Mucha gente que consume con gusto hamburguesas, embutidos, albóndigas, fiambres o milanesas no soportaría en su plato trozos de carne con restos de plumas o pelos. Ni hablar si llega con su cabeza, sus patas o sus ojos. La razón es sencilla: tales elementos hacen imposible pensar la carne como una cosa, distorsiona el engaño cosificador y altera la clasificación con la que pensamos la comida. En tal caso, se deja de verlo como una cosa, para verlo como lo que verdaderamente es: un cadáver.
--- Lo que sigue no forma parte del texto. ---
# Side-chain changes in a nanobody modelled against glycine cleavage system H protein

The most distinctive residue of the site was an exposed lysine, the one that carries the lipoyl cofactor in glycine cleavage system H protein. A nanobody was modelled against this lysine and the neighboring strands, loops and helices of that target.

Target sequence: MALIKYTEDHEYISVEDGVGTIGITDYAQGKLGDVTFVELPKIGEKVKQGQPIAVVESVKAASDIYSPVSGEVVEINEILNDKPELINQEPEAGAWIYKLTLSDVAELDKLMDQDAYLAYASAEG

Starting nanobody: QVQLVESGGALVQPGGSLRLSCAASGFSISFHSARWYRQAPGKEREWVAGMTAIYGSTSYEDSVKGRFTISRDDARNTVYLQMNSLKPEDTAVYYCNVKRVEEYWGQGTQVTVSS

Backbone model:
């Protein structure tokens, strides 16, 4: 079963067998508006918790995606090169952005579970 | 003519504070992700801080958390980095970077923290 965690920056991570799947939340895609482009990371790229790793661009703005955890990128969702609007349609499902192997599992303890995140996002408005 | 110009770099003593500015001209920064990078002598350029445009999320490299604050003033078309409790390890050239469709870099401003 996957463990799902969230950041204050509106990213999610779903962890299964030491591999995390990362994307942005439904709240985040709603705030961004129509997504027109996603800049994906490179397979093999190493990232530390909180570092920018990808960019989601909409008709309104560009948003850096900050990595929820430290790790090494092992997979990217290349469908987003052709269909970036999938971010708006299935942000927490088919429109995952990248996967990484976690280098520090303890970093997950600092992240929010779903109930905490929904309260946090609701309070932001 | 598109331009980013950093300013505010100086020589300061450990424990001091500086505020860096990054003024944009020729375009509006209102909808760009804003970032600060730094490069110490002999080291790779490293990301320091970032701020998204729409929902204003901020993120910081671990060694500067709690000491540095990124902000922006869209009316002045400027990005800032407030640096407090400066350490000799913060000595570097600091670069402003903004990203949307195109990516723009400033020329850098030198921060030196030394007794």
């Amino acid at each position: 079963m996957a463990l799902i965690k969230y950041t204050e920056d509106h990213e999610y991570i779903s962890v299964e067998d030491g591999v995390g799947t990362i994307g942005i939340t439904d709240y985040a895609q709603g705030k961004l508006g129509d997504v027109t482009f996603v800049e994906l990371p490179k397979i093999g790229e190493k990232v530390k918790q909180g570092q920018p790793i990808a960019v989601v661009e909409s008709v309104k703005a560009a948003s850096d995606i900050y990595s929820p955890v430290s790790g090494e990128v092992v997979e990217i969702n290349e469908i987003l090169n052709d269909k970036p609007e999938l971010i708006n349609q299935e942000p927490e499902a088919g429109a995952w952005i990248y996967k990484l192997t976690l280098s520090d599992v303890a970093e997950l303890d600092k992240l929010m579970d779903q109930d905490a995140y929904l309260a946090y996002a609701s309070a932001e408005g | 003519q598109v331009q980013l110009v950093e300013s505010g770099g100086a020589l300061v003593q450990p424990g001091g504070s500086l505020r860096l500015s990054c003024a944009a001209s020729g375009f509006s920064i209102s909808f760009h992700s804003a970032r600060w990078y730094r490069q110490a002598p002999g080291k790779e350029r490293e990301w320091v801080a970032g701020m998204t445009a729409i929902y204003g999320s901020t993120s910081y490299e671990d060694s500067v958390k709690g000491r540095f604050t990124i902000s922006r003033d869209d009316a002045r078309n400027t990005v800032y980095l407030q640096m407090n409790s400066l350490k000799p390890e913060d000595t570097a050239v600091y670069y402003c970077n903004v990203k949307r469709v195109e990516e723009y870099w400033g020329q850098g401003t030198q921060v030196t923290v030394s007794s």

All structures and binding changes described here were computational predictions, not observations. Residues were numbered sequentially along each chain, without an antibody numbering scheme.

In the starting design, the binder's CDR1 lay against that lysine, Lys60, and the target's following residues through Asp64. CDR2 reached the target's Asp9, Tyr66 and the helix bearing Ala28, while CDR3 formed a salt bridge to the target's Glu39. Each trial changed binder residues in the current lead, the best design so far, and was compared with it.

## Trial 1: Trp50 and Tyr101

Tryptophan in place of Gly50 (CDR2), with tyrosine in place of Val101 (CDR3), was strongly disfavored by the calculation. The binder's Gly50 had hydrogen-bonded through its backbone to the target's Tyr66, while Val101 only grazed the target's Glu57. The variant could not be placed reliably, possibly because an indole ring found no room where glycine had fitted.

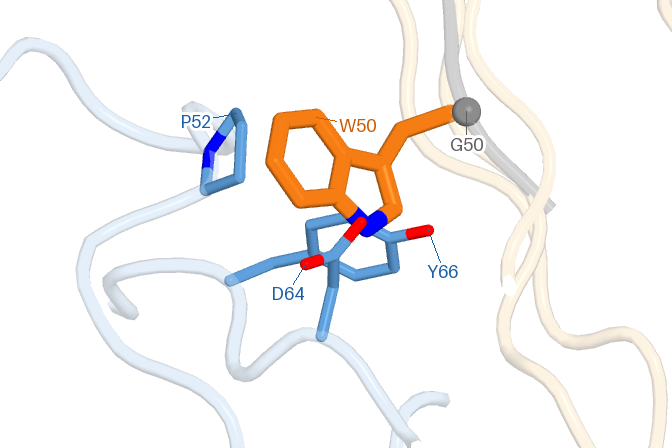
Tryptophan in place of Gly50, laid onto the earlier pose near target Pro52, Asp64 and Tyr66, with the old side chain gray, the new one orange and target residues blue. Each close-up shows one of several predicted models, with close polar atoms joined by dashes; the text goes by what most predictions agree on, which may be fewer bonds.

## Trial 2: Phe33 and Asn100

Claro que las clasificaciones alimentarias, que el centenario Lévi-Strauss veía como buenas para pensar, no sólo atañen a la carne. Llamar a las cosas por su nombre nos puede meter en problemas. Retomando un viejo chiste de Harris, si al yogurt lo percibiéramos como una secreción glandular sembrada de bacterias, a los champiñones como organismos micóticos parasitarios, a la sal como piedra molida y al caviar como óvulos de un bicho escualiforme, no sólo le daríamos una nueva dimensión a nuestra naturaleza omnívora, sino que pensaríamos dos veces antes de llevarnos a la boca estos alimentos y tres en pagar por ellos lo que nos cobran.